RECORD SET:
-------
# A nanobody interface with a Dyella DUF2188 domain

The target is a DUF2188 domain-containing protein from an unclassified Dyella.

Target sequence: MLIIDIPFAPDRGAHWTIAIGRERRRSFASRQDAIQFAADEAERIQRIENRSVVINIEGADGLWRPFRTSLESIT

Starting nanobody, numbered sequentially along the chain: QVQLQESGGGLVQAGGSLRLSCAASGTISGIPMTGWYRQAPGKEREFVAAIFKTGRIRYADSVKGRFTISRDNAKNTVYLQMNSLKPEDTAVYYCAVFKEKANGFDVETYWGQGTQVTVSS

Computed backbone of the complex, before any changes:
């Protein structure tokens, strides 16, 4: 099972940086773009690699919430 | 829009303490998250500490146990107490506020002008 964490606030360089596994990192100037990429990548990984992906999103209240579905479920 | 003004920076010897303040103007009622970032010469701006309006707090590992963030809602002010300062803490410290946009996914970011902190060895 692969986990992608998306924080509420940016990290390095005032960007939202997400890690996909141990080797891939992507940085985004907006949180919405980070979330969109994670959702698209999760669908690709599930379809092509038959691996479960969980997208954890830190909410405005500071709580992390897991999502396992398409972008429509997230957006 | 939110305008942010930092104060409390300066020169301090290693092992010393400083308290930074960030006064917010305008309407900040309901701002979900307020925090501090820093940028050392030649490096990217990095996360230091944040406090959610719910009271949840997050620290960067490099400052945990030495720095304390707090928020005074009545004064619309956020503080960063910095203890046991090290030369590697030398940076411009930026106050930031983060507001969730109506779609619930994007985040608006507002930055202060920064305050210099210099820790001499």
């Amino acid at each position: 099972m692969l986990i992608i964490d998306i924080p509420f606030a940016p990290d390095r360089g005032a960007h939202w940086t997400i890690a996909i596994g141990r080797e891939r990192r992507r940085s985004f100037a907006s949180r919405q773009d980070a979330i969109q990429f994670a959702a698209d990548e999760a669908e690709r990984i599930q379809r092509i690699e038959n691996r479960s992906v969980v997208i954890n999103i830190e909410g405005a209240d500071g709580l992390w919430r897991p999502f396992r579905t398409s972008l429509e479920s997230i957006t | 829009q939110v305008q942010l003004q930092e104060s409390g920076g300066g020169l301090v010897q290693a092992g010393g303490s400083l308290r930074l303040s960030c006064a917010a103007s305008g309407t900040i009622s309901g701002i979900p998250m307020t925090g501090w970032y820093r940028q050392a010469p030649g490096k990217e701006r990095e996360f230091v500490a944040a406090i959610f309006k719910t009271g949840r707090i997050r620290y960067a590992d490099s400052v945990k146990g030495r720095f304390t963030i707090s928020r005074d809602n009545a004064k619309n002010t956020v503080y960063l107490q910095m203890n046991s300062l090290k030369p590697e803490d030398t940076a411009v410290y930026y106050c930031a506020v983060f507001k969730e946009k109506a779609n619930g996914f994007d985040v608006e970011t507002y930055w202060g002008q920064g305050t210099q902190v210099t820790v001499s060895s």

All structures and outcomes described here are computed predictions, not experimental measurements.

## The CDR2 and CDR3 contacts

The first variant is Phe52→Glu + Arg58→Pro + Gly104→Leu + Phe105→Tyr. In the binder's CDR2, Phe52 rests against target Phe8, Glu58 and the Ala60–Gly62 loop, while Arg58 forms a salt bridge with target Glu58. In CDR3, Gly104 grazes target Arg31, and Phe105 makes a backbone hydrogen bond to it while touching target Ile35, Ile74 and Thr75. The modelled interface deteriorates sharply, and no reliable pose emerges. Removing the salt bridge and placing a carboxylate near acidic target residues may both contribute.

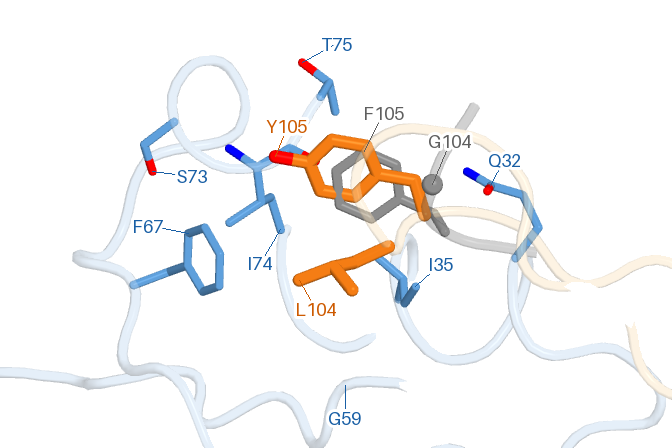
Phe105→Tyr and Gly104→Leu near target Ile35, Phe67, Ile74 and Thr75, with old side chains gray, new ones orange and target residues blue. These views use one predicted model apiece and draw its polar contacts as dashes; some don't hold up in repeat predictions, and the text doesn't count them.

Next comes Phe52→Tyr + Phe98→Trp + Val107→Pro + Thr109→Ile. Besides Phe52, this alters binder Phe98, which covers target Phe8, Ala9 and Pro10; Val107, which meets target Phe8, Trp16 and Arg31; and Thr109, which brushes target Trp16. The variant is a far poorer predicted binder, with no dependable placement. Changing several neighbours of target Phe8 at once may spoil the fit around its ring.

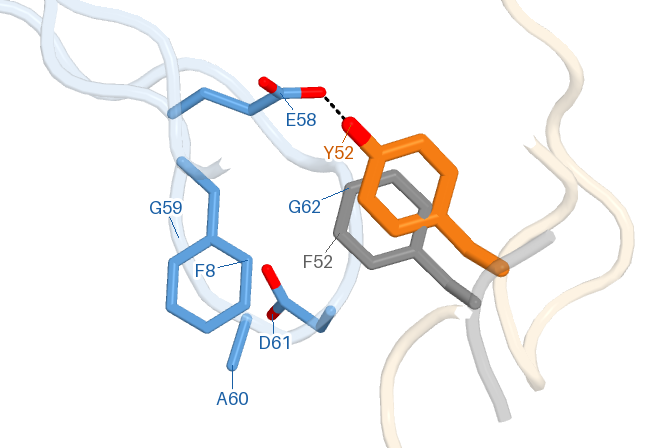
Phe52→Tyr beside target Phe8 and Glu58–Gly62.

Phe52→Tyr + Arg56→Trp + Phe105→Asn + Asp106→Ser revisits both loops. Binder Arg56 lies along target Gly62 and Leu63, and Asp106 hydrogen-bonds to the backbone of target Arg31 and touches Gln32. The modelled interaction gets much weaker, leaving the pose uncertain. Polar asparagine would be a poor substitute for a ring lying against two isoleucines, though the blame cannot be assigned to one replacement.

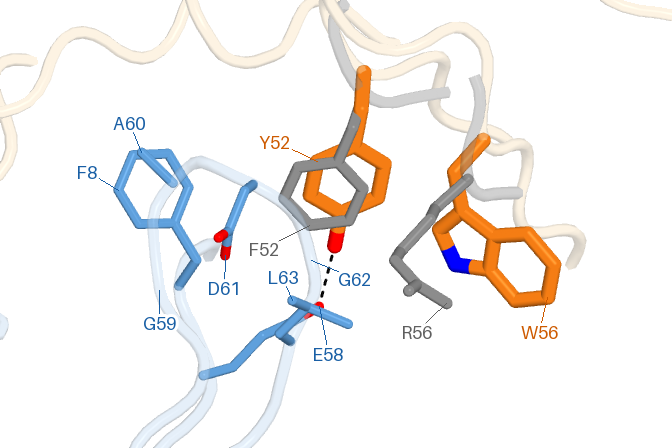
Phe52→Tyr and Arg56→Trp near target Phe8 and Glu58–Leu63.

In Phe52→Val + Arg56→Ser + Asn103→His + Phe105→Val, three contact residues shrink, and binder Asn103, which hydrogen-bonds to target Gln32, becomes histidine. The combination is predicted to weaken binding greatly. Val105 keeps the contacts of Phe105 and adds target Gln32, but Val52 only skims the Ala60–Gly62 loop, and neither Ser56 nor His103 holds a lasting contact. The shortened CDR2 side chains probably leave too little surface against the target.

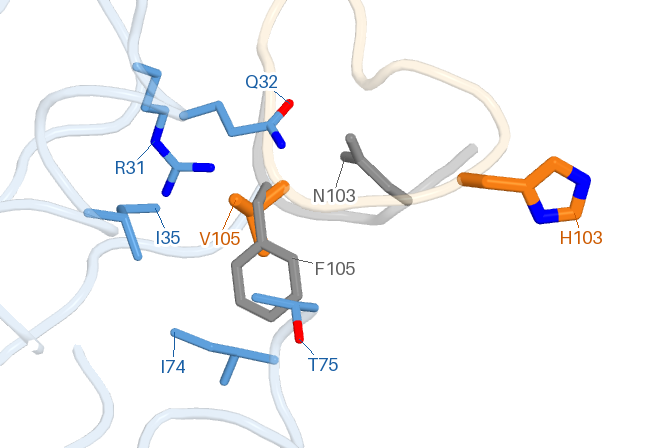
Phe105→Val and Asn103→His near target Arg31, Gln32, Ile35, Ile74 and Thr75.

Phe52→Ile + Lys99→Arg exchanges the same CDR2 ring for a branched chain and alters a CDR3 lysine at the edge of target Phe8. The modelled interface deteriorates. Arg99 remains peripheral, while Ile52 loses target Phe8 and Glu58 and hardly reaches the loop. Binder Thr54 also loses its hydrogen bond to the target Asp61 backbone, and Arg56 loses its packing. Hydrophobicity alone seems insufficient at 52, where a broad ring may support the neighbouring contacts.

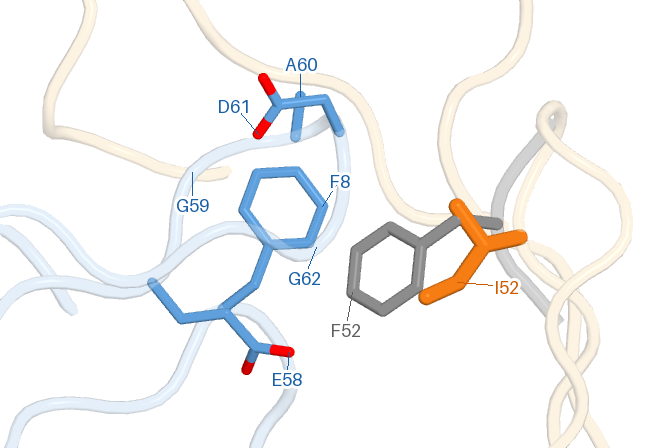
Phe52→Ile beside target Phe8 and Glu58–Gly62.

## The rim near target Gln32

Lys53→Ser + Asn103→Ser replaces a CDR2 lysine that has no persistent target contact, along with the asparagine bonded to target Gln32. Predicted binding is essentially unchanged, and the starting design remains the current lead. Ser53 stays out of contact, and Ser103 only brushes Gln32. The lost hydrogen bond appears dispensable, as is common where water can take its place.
-------
BRIEF:
Your job is to copy every entry exactly. Omit the pictures.

TASK ANSWER:
# A nanobody interface with a Dyella DUF2188 domain

The target is a DUF2188 domain-containing protein from an unclassified Dyella.

Target sequence: MLIIDIPFAPDRGAHWTIAIGRERRRSFASRQDAIQFAADEAERIQRIENRSVVINIEGADGLWRPFRTSLESIT

Starting nanobody, numbered sequentially along the chain: QVQLQESGGGLVQAGGSLRLSCAASGTISGIPMTGWYRQAPGKEREFVAAIFKTGRIRYADSVKGRFTISRDNAKNTVYLQMNSLKPEDTAVYYCAVFKEKANGFDVETYWGQGTQVTVSS

Computed backbone of the complex, before any changes:
């Protein structure tokens, strides 16, 4: 099972940086773009690699919430 | 829009303490998250500490146990107490506020002008 964490606030360089596994990192100037990429990548990984992906999103209240579905479920 | 003004920076010897303040103007009622970032010469701006309006707090590992963030809602002010300062803490410290946009996914970011902190060895 692969986990992608998306924080509420940016990290390095005032960007939202997400890690996909141990080797891939992507940085985004907006949180919405980070979330969109994670959702698209999760669908690709599930379809092509038959691996479960969980997208954890830190909410405005500071709580992390897991999502396992398409972008429509997230957006 | 939110305008942010930092104060409390300066020169301090290693092992010393400083308290930074960030006064917010305008309407900040309901701002979900307020925090501090820093940028050392030649490096990217990095996360230091944040406090959610719910009271949840997050620290960067490099400052945990030495720095304390707090928020005074009545004064619309956020503080960063910095203890046991090290030369590697030398940076411009930026106050930031983060507001969730109506779609619930994007985040608006507002930055202060920064305050210099210099820790001499």
């Amino acid at each position: 099972m692969l986990i992608i964490d998306i924080p509420f606030a940016p990290d390095r360089g005032a960007h939202w940086t997400i890690a996909i596994g141990r080797e891939r990192r992507r940085s985004f100037a907006s949180r919405q773009d980070a979330i969109q990429f994670a959702a698209d990548e999760a669908e690709r990984i599930q379809r092509i690699e038959n691996r479960s992906v969980v997208i954890n999103i830190e909410g405005a209240d500071g709580l992390w919430r897991p999502f396992r579905t398409s972008l429509e479920s997230i957006t | 829009q939110v305008q942010l003004q930092e104060s409390g920076g300066g020169l301090v010897q290693a092992g010393g303490s400083l308290r930074l303040s960030c006064a917010a103007s305008g309407t900040i009622s309901g701002i979900p998250m307020t925090g501090w970032y820093r940028q050392a010469p030649g490096k990217e701006r990095e996360f230091v500490a944040a406090i959610f309006k719910t009271g949840r707090i997050r620290y960067a590992d490099s400052v945990k146990g030495r720095f304390t963030i707090s928020r005074d809602n009545a004064k619309n002010t956020v503080y960063l107490q910095m203890n046991s300062l090290k030369p590697e803490d030398t940076a411009v410290y930026y106050c930031a506020v983060f507001k969730e946009k109506a779609n619930g996914f994007d985040v608006e970011t507002y930055w202060g002008q920064g305050t210099q902190v210099t820790v001499s060895s």

All structures and outcomes described here are computed predictions, not experimental measurements.

## The CDR2 and CDR3 contacts

The first variant is Phe52→Glu + Arg58→Pro + Gly104→Leu + Phe105→Tyr. In the binder's CDR2, Phe52 rests against target Phe8, Glu58 and the Ala60–Gly62 loop, while Arg58 forms a salt bridge with target Glu58. In CDR3, Gly104 grazes target Arg31, and Phe105 makes a backbone hydrogen bond to it while touching target Ile35, Ile74 and Thr75. The modelled interface deteriorates sharply, and no reliable pose emerges. Removing the salt bridge and placing a carboxylate near acidic target residues may both contribute.

Phe105→Tyr and Gly104→Leu near target Ile35, Phe67, Ile74 and Thr75, with old side chains gray, new ones orange and target residues blue. These views use one predicted model apiece and draw its polar contacts as dashes; some don't hold up in repeat predictions, and the text doesn't count them.

Next comes Phe52→Tyr + Phe98→Trp + Val107→Pro + Thr109→Ile. Besides Phe52, this alters binder Phe98, which covers target Phe8, Ala9 and Pro10; Val107, which meets target Phe8, Trp16 and Arg31; and Thr109, which brushes target Trp16. The variant is a far poorer predicted binder, with no dependable placement. Changing several neighbours of target Phe8 at once may spoil the fit around its ring.

Phe52→Tyr beside target Phe8 and Glu58–Gly62.

Phe52→Tyr + Arg56→Trp + Phe105→Asn + Asp106→Ser revisits both loops. Binder Arg56 lies along target Gly62 and Leu63, and Asp106 hydrogen-bonds to the backbone of target Arg31 and touches Gln32. The modelled interaction gets much weaker, leaving the pose uncertain. Polar asparagine would be a poor substitute for a ring lying against two isoleucines, though the blame cannot be assigned to one replacement.

Phe52→Tyr and Arg56→Trp near target Phe8 and Glu58–Leu63.

In Phe52→Val + Arg56→Ser + Asn103→His + Phe105→Val, three contact residues shrink, and binder Asn103, which hydrogen-bonds to target Gln32, becomes histidine. The combination is predicted to weaken binding greatly. Val105 keeps the contacts of Phe105 and adds target Gln32, but Val52 only skims the Ala60–Gly62 loop, and neither Ser56 nor His103 holds a lasting contact. The shortened CDR2 side chains probably leave too little surface against the target.

Phe105→Val and Asn103→His near target Arg31, Gln32, Ile35, Ile74 and Thr75.

Phe52→Ile + Lys99→Arg exchanges the same CDR2 ring for a branched chain and alters a CDR3 lysine at the edge of target Phe8. The modelled interface deteriorates. Arg99 remains peripheral, while Ile52 loses target Phe8 and Glu58 and hardly reaches the loop. Binder Thr54 also loses its hydrogen bond to the target Asp61 backbone, and Arg56 loses its packing. Hydrophobicity alone seems insufficient at 52, where a broad ring may support the neighbouring contacts.

Phe52→Ile beside target Phe8 and Glu58–Gly62.

## The rim near target Gln32

Lys53→Ser + Asn103→Ser replaces a CDR2 lysine that has no persistent target contact, along with the asparagine bonded to target Gln32. Predicted binding is essentially unchanged, and the starting design remains the current lead. Ser53 stays out of contact, and Ser103 only brushes Gln32. The lost hydrogen bond appears dispensable, as is common where water can take its place.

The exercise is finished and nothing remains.